The researchers sought main outcome measures of the relative rate of severe exacerbations, measured by oral corticosteroid use, emergency department visits or hospitalizations for asthma.

A total of 3596 LAMA treatment periods were identified, 1390 (38.7%) of which were considered LAMA monotherapy, 553 (15.4%) of which were double therapy, and 1653 (46.0%) were triple therapy.

For all the patients using LAMA treatments, the relative rate of severe asthma exacerbations during monotherapy compared to double therapy was 1.58 (95% CI, 0.52-4.77; P = 0.18). After excluding patients who used triple therapy, the relative rate increased to 5.72 (95% CI, 1.39-23.62; P = 0.016).
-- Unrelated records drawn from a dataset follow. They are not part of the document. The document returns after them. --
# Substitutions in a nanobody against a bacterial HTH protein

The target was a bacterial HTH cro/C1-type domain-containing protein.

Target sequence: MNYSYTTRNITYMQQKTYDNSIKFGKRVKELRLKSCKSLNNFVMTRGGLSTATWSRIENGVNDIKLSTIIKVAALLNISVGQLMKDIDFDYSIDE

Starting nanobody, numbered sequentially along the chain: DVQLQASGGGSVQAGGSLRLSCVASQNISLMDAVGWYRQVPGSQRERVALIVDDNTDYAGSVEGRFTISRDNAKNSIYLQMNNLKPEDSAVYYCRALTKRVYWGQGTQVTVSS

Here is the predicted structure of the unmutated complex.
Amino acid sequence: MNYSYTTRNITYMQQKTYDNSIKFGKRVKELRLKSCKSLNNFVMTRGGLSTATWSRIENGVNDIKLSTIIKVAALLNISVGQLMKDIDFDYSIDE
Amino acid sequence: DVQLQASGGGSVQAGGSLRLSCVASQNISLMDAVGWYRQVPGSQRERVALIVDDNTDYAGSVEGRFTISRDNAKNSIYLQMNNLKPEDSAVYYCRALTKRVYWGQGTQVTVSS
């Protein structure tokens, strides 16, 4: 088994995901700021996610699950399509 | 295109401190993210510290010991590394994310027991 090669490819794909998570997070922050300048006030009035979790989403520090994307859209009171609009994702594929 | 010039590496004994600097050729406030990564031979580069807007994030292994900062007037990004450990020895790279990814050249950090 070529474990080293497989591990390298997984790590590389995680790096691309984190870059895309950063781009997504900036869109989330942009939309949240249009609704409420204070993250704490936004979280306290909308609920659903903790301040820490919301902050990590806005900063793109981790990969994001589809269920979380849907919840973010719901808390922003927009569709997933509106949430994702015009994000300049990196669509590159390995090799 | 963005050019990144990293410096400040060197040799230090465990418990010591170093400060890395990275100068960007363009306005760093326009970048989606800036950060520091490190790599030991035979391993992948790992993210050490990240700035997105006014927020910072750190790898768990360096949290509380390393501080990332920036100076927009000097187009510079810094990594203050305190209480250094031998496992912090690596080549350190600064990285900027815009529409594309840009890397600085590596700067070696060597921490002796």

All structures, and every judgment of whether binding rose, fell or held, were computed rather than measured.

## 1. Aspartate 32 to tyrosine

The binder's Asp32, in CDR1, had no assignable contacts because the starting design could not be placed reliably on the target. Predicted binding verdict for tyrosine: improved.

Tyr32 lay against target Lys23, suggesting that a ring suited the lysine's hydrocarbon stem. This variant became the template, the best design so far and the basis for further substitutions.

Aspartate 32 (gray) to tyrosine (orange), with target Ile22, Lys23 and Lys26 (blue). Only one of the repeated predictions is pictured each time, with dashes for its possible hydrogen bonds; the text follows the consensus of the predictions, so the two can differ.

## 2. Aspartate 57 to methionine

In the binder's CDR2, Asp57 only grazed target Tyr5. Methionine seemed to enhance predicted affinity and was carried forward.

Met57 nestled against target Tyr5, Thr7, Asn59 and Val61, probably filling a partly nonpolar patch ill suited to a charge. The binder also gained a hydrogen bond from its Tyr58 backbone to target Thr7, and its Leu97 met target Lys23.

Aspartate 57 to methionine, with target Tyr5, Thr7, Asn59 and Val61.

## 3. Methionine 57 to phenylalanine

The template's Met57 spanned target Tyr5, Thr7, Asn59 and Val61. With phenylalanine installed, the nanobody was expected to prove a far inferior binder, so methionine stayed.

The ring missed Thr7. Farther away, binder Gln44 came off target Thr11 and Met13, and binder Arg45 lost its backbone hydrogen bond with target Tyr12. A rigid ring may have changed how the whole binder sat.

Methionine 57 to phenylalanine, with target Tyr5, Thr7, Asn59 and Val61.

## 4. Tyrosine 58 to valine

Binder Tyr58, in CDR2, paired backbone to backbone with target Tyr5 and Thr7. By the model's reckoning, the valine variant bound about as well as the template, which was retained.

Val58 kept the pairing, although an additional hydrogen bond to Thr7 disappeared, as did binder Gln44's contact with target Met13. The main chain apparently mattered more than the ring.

In comparisons, for patients in the triple therapy group, the relative risk was 3.17 (95% CI, 1.09-9.16; P = 0.033).

“This observational study shows that LAMA is frequently prescribed as monotherapy (i.e. without concurrent ICS) which is associated with an increased risk of exacerbations,” the authors wrote. “This emphasizes the need to check for ICS use when prescribing LAMA to asthmatic patients.”

Recently, investigators found 1 way to reduce severe asthma exacerbation rates was dupilumab.

The investigators obtained data from the phase 3 QUEST and phase 2b studies to identify 3 subgroups of patients with baseline blood eosinophil count, inhaled corticosteroids dose, and number of severe exacerbations that matched the key inclusion criteria of clinical trials of anti-IL-5 biologics.

The team found dupilumab 200 mg and 300 mg every 2 weeks significantly reduced the annualized severe exacerbation rate in all 3 subgroups versus the standard of care. The exacerbation rate ratio for each subgroup was .26 (95% CI, .21-.33), .36 (95% CI, .29-.44), and .29 (95% CI, .23-.36), respectively, which represented a 64-74% relative exacerbation rate reduction.

The study, (in)Appropriate LAMA Prescribing in Asthma patients: a Cohort Analysis (the ALPACA study), was published online by ERS 2020.